In 1977, he was a founder/incorporator of the American Indian Science and Engineering Society, Inc., along with two other founders, George Thomas (Cherokee), and Alex Labadie (Osage). The society pursues further Native American involvement in the sciences. He is the founder and CEO of High Eagle Technologies, Inc, a native company dedicated to cancer research and treatment with patented technology he was awarded in 2019.

Mr. Elliott authored the Congressional legislation for Native American Awareness Week, 1976, for the first historic week of observance for the American Indian in the history of the United States. The legislation was passed by the U.S. Congress and signed into law by President Gerald R. Ford.

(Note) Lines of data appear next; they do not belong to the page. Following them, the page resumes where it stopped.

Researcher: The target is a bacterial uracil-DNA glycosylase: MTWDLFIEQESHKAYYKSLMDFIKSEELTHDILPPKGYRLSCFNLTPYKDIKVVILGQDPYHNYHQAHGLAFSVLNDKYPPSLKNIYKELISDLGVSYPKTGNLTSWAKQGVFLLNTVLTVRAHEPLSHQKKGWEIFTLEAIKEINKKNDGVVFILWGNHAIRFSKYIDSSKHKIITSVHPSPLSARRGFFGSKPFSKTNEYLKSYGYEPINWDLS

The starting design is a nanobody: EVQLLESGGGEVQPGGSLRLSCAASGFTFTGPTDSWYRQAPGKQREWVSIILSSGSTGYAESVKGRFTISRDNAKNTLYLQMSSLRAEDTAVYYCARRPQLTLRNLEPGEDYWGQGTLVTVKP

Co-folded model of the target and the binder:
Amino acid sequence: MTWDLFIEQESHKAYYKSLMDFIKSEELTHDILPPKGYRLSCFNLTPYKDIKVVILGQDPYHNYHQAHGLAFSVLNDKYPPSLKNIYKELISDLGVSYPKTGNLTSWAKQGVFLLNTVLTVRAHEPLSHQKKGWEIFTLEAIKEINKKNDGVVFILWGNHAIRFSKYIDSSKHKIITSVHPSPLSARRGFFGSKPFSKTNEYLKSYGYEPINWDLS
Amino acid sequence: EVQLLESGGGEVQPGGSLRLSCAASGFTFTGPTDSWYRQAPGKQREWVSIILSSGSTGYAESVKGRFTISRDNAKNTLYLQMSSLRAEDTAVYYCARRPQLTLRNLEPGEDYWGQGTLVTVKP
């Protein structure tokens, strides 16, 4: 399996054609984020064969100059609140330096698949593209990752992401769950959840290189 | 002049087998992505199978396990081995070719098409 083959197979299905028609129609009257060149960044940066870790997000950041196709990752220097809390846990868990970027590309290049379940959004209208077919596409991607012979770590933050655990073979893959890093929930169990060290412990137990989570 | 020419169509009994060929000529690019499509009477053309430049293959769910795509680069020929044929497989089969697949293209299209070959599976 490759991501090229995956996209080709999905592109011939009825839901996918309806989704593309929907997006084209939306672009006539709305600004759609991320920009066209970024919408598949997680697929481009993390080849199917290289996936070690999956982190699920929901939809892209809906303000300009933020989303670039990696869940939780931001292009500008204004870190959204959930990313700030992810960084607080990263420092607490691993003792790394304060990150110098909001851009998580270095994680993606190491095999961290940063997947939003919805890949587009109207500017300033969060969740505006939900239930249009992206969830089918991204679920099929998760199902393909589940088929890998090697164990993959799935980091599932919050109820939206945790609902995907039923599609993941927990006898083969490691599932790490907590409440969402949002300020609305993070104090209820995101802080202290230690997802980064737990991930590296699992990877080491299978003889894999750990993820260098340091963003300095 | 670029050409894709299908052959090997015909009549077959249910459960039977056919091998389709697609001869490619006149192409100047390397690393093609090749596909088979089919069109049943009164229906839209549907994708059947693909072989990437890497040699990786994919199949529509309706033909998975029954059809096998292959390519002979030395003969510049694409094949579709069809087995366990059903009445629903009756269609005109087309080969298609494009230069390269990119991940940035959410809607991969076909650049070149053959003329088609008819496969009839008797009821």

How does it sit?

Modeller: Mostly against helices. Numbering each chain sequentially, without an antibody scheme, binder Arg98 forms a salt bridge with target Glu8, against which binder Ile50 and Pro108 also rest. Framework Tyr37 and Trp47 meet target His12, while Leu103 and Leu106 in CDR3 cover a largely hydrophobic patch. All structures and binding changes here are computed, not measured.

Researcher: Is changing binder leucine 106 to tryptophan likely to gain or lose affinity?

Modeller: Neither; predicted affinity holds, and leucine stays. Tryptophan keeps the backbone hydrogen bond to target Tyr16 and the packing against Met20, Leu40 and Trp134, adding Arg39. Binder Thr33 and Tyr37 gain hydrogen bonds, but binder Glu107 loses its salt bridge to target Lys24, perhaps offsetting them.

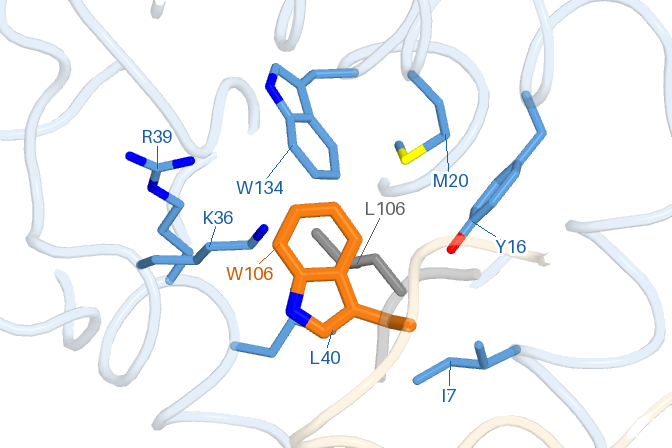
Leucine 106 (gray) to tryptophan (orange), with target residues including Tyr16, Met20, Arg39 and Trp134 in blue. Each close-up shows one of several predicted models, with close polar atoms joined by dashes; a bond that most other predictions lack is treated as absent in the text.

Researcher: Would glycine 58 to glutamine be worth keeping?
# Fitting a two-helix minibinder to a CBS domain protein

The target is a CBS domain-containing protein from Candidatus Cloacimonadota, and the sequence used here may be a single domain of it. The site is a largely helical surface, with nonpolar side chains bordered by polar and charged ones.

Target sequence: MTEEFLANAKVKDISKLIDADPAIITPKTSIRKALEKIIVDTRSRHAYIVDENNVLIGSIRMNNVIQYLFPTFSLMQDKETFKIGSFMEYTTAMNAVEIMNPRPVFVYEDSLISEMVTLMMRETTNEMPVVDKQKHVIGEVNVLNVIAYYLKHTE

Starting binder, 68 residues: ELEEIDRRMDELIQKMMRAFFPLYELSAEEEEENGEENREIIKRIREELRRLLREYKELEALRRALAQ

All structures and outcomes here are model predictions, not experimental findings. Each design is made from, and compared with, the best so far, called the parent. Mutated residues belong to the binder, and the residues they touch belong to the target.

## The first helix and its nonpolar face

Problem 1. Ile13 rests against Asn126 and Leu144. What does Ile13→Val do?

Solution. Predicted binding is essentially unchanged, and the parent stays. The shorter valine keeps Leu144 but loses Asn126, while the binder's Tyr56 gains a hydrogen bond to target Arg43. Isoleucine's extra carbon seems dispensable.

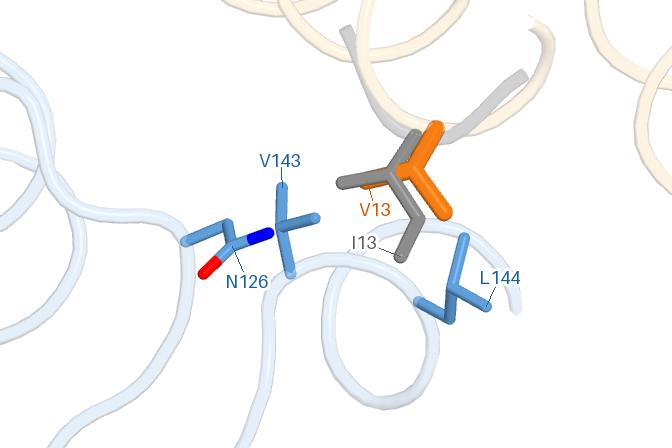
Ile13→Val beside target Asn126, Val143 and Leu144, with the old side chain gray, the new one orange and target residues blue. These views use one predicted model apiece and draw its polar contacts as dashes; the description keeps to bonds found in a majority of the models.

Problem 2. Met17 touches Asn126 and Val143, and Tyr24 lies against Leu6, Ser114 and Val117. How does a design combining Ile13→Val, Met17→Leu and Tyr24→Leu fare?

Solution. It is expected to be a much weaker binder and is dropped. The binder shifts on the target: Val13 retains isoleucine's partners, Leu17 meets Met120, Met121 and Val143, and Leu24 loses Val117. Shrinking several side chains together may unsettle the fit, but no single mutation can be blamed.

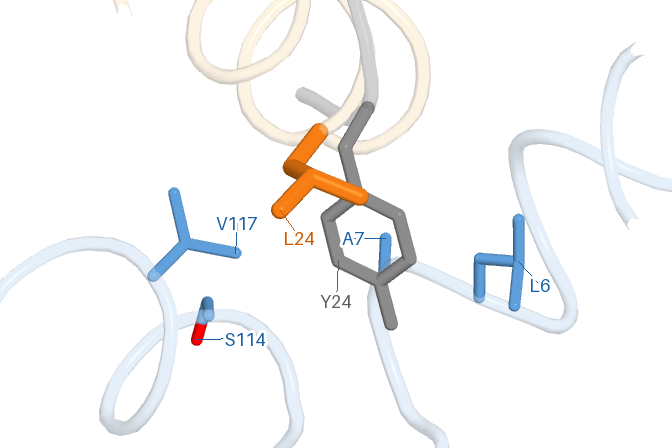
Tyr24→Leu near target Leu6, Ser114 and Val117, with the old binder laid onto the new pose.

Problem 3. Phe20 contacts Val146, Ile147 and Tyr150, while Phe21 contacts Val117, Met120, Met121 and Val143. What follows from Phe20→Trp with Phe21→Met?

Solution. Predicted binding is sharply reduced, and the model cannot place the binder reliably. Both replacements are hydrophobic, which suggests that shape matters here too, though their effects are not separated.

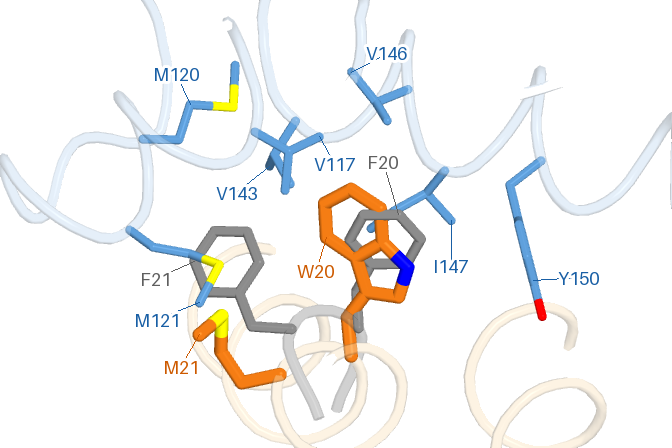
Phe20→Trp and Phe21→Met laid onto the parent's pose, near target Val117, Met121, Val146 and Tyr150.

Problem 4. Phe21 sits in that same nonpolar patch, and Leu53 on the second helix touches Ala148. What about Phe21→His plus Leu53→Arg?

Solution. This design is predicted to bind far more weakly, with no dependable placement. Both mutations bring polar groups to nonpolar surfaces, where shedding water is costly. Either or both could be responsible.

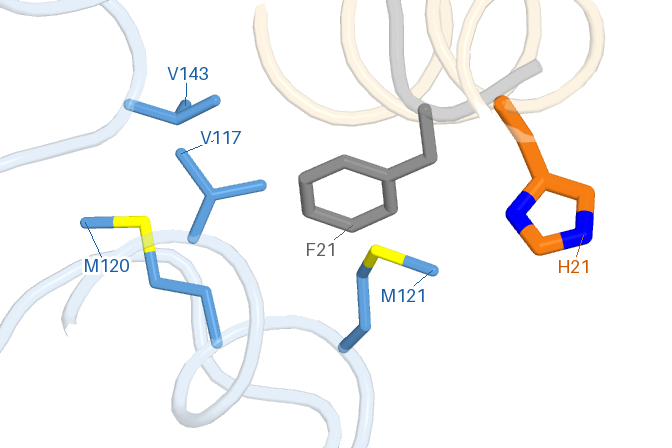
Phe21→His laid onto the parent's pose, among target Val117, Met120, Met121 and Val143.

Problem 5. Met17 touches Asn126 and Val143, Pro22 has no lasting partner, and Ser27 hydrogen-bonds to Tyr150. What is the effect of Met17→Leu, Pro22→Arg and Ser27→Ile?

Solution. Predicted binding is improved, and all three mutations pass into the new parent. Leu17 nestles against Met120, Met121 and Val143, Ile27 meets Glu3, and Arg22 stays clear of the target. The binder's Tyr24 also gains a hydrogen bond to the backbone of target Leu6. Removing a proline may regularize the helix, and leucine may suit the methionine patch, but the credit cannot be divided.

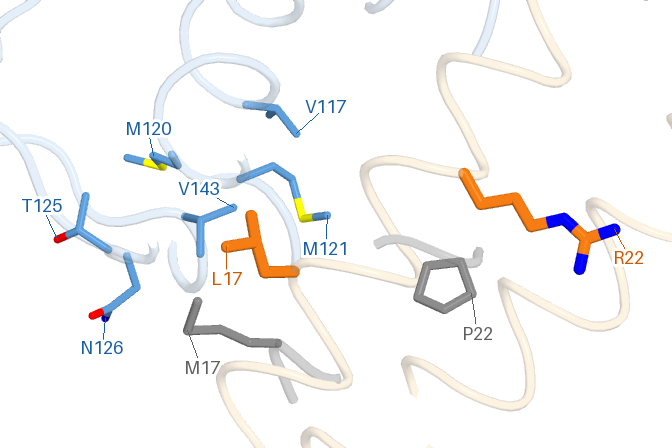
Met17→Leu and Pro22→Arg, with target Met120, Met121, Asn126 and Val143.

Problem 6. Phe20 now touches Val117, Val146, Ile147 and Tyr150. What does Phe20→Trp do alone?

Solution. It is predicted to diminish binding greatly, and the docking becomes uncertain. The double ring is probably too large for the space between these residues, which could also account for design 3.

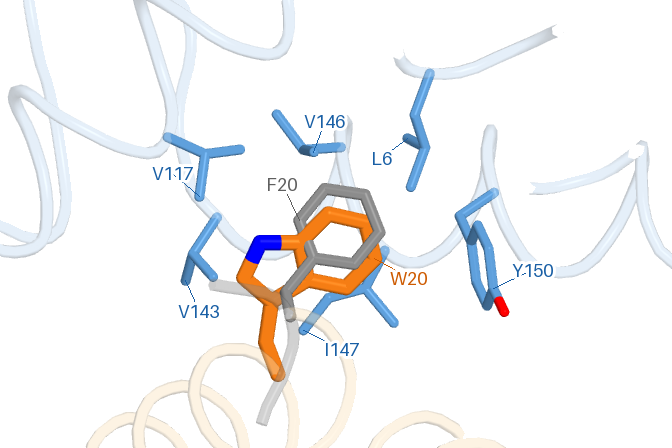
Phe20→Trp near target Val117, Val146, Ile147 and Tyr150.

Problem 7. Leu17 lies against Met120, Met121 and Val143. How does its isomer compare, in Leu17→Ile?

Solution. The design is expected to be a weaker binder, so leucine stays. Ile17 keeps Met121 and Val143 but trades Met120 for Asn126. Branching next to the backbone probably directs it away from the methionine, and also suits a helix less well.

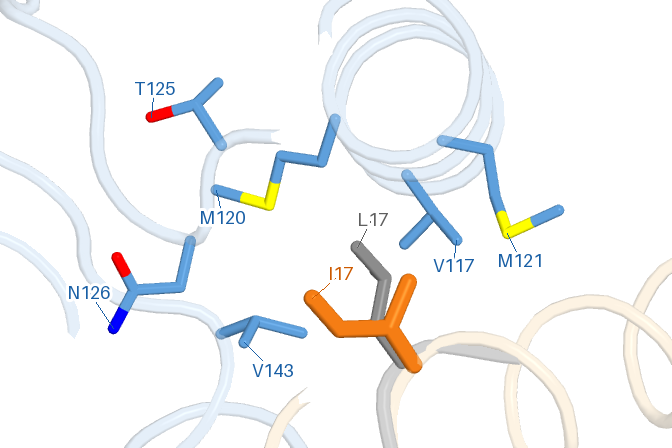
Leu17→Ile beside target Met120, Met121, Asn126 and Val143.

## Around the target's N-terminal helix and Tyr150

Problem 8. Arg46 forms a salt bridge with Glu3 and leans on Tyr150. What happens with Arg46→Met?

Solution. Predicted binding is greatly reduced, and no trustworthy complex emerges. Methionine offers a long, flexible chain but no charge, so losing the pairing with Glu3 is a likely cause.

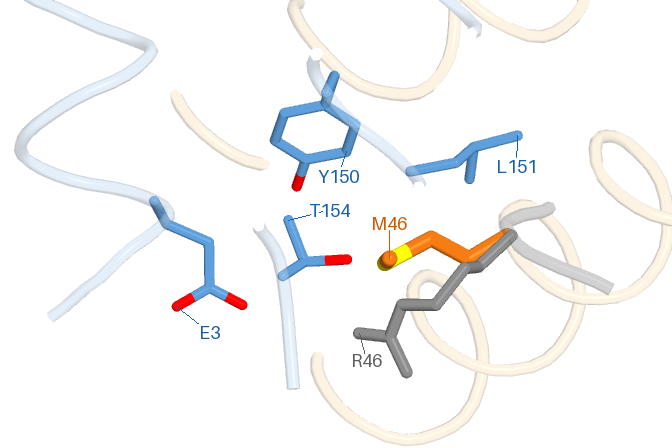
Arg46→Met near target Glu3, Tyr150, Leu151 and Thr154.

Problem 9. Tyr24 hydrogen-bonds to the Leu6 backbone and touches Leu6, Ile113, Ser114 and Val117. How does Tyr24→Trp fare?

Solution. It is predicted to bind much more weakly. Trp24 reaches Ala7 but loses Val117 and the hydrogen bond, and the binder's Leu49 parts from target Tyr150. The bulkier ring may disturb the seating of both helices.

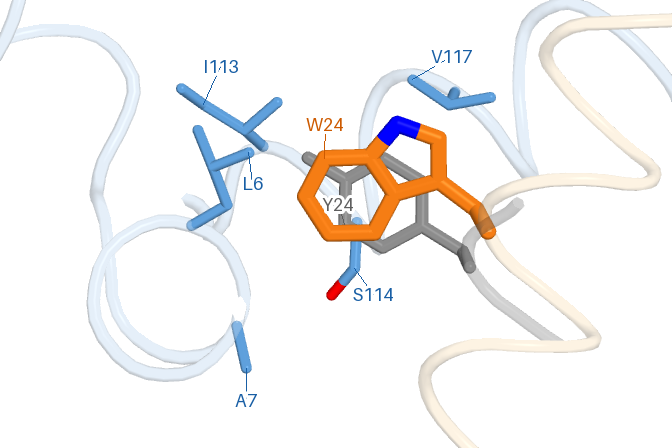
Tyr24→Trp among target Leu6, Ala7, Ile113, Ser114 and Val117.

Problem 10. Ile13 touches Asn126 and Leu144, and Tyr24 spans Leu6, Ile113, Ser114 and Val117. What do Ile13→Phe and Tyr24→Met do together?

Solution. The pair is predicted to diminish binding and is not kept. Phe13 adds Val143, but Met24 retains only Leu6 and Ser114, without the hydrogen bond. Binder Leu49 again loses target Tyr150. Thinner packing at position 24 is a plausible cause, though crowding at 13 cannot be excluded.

==Awards and recognition==
- Cherokee Medal of Honor
- Navajo Medal of Honor
- Presidential Medal of Freedom
- Medal of Honor Award, highest national honor bestowed by The National Society of the Daughters of the American Revolution, for high ethical conduct and contributions to humanity, 1991.
- State of Tennessee Special Proclamation by Governor and Tennessee Legislature honoring meritorious achievements in science, music and contributions to humanity, February 7, 2007.
- Ely Samuel Parker Award, highest honor bestowed by the American Indian Science & Engineering Society (AISES), Inc., for lifetime career achievements and community service.
- Bausch and Lomb National Science Award.
- Science and Engineering National Achievement Award, presented by the American Indian Art and Cultural Exchange, 1976.
- National Chairperson, Native American Awareness Week, October 10–16, 1976. He authored congressional legislation signed by President Gerald R. Ford.
- Bronze Halo Award by the Southern California Motion Picture Council for outstanding contributions to humanity, 1983.
- Special Achievement Award by the National Aeronautics and Space Administration Lewis Research Center (now Glenn Research Center), Cleveland, Ohio, for meritorious achievements, and exceptional contributions to research, planning, organization and conduct of responsibilities relating to space and technology programs. 1978.
- Group Achievement Award by NASA Langley Research Center, 1981.
- National Science Spectrum Trailblazer Award, 2006, for significant, quantifiable, personal impact on industry and their communities in maintaining a powerful position of influence regarding public policy.
- Sequoyah Fellow Honor, American Indian Science & Engineering Society, 2003
- Teacher Award, presented by the American Indian Science & Engineering Society, Inc., 2004
- Science Spectrum Trailblazers Award, presented by Science Spectrum Magazine, 2006
- Oklahoma 2011 Indian Elder Distinguished Honoree, bestowed by the American Assoc. of Retired, for outstanding achievements/contributions to his tribe, community and state, 2011
- Poet Laurette, Nominated for distinction of State of Oklahoma, Poet Laurette, 2017
- NWC Hall of Fame, inducted November 1, 2019, Oklahoma City, Oklahoma 2019
- Nominated for the Technical Excellence Award, American Indian Science & Engineering Society, Inc., 2020.